La belle esquisse pour la Course des Barberi devait encourager Géricault, dès son retour à Paris, en 1817, à se mettre au tableau avec la passion et l’acharnement qu’on était en droit d’attendre de sa jeunesse et de son amour pour l’art. Au lieu de cela, il s’amusa plutôt qu’il ne travailla à peindre quelques études et à dessiner quelques lithographies. C’était gaspiller son temps[1]. Il semble que le travail n’était plus désormais pour Géricault qu’une distraction et non le but de la vie. Un drame maritime, qui eut le retentissement d’un grand événement, vint à point le tirer de son apathie. On a déjà nommé l’épouvantable sinistre de la frégate la Méduse.
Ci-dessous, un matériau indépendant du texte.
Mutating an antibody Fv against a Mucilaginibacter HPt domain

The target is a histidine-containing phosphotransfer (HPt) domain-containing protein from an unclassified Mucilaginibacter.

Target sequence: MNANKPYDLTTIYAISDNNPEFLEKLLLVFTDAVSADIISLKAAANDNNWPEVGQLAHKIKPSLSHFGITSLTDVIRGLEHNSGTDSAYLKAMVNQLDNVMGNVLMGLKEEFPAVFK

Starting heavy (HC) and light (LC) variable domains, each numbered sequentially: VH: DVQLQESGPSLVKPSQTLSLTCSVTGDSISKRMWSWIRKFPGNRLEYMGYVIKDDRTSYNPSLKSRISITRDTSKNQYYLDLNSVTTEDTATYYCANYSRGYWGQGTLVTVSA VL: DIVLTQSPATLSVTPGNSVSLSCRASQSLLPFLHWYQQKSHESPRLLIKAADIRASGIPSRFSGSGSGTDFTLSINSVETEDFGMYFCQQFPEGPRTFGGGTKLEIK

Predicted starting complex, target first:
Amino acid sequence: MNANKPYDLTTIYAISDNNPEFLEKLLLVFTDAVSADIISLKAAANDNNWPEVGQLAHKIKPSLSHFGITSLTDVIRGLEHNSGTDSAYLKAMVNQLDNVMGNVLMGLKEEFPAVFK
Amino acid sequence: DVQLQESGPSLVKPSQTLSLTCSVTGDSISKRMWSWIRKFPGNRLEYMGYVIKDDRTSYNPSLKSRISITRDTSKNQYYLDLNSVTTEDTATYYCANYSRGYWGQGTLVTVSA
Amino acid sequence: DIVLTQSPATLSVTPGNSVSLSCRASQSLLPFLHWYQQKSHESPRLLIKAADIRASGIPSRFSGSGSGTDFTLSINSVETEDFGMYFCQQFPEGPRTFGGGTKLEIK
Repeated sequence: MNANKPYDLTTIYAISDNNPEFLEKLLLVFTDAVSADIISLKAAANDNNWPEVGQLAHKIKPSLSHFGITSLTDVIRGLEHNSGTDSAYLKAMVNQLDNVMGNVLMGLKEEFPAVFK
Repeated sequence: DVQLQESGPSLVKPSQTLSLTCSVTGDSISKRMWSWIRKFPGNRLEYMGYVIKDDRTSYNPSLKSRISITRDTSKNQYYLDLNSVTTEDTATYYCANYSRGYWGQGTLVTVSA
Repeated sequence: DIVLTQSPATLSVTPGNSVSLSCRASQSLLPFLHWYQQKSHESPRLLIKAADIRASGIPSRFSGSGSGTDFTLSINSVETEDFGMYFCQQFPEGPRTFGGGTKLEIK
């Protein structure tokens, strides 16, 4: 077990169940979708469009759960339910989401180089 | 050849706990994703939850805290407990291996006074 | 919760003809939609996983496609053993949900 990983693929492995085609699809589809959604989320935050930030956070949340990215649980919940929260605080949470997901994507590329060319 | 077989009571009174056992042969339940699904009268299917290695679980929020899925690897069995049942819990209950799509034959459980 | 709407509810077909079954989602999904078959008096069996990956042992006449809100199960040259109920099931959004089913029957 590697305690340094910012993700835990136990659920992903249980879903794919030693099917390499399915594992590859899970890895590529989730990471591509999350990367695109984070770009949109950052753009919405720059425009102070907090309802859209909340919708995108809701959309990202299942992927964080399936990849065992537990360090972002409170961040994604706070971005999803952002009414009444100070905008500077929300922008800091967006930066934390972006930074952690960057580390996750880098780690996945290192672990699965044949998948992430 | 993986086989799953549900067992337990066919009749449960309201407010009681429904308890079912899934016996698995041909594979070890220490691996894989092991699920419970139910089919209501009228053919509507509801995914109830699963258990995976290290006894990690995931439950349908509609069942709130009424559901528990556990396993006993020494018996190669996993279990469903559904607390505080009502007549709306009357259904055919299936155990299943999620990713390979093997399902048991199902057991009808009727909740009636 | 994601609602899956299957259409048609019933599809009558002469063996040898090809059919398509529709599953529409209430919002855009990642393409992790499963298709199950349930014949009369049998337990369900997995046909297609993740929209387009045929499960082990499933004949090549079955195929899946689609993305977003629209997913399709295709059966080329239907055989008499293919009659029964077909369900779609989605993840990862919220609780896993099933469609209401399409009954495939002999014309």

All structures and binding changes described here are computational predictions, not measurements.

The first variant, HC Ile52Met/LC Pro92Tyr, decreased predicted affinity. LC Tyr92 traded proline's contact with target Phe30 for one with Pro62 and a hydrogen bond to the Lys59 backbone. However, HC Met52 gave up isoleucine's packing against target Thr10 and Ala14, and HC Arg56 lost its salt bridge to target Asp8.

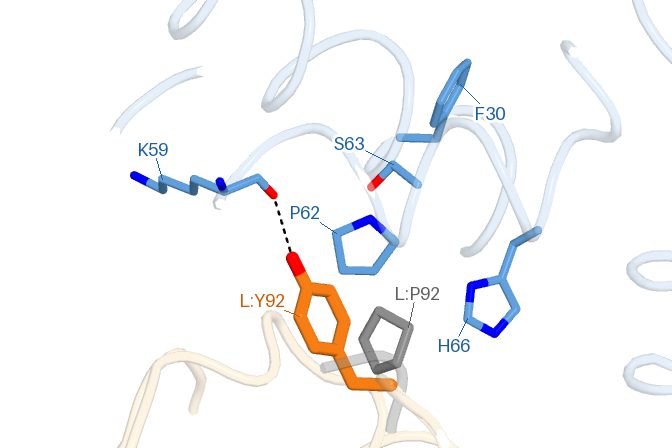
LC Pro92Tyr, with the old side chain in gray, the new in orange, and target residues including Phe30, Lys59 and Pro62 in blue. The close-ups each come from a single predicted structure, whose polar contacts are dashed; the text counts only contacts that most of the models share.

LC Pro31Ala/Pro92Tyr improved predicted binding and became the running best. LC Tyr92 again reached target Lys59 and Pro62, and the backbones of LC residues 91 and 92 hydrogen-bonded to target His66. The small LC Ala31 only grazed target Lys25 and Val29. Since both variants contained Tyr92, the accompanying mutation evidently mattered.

Pendant de longs mois, ce naufrage, dont deux des survivans, Corréard et Savigny, avaient publié l’émouvante relation, fut la conversation de tout Paris. Géricault, qui, on l’a vu, se laissait imposer ses sujets par l’impression du moment, conçut l’idée de son tableau sous le coup de l’émotion universelle. Il lut tout ce que livres et journaux publiaient sur ce désastre, il se lia avec Corréard, avec Savigny, avec tous les naufragés qui avaient échappé à la mort ; puis, bien pénétré de son sujet, il chercha dans une vingtaine d’esquisses son expression suprême. Il songea d’abord à représenter l’épisode des matelots des canots coupant les ancres qui retenaient leurs embarcations au radeau et l’abandonnant ainsi à la solitude sinistre de la mer. Il voulut aussi peindre la révolte des matelots contre les officiers. L’esquisse est connue : composition dramatique et mouvementée, mais un peu confuse. Dans un autre croquis, on voit la délivrance des naufragés par les matelots du brick l’Argus qui les recueillent dans leur canot. Mais toutes ces scènes étaient des épisodes qui appartenaient exclusivement au naufrage de la Méduse. Or le génie de Géricault le poussait, peut-être à son insu, à généraliser plutôt qu’à particulariser. Le peintre chercha encore jusqu’à ce qu’il eut trouvé l’admirable composition qui résume tout le drame. C’est le

  1. C’est à dessein que nous disons « gaspiller son temps. » Nous ne partageons pas l’admiration commune pour l’œuvre lithographie de Géricault. Nous ne méconnaissons pas le mérite de celles de ses lithographies où le cheval est le principal personnage : les Chevaux qui se battent dans une écurie, le Chariot de charbon, les Chevaux allant à la foire. Mais nous tenons en petite estime la sentimentalité bourgeoise et les figures lourdes et courtes du Pauvre homme, du Joueur de cornemuse, de la Femme paralytique et de tant d’autres planches du même genre. Dans la Retraite de Russie même, voyez combien les soldats de Géricault, tout en étant d’un dessin plus serré, restent au-dessous, pour l’originalité, l’effet et l’impression, des héroïques grognards de Charlet et de Raffet.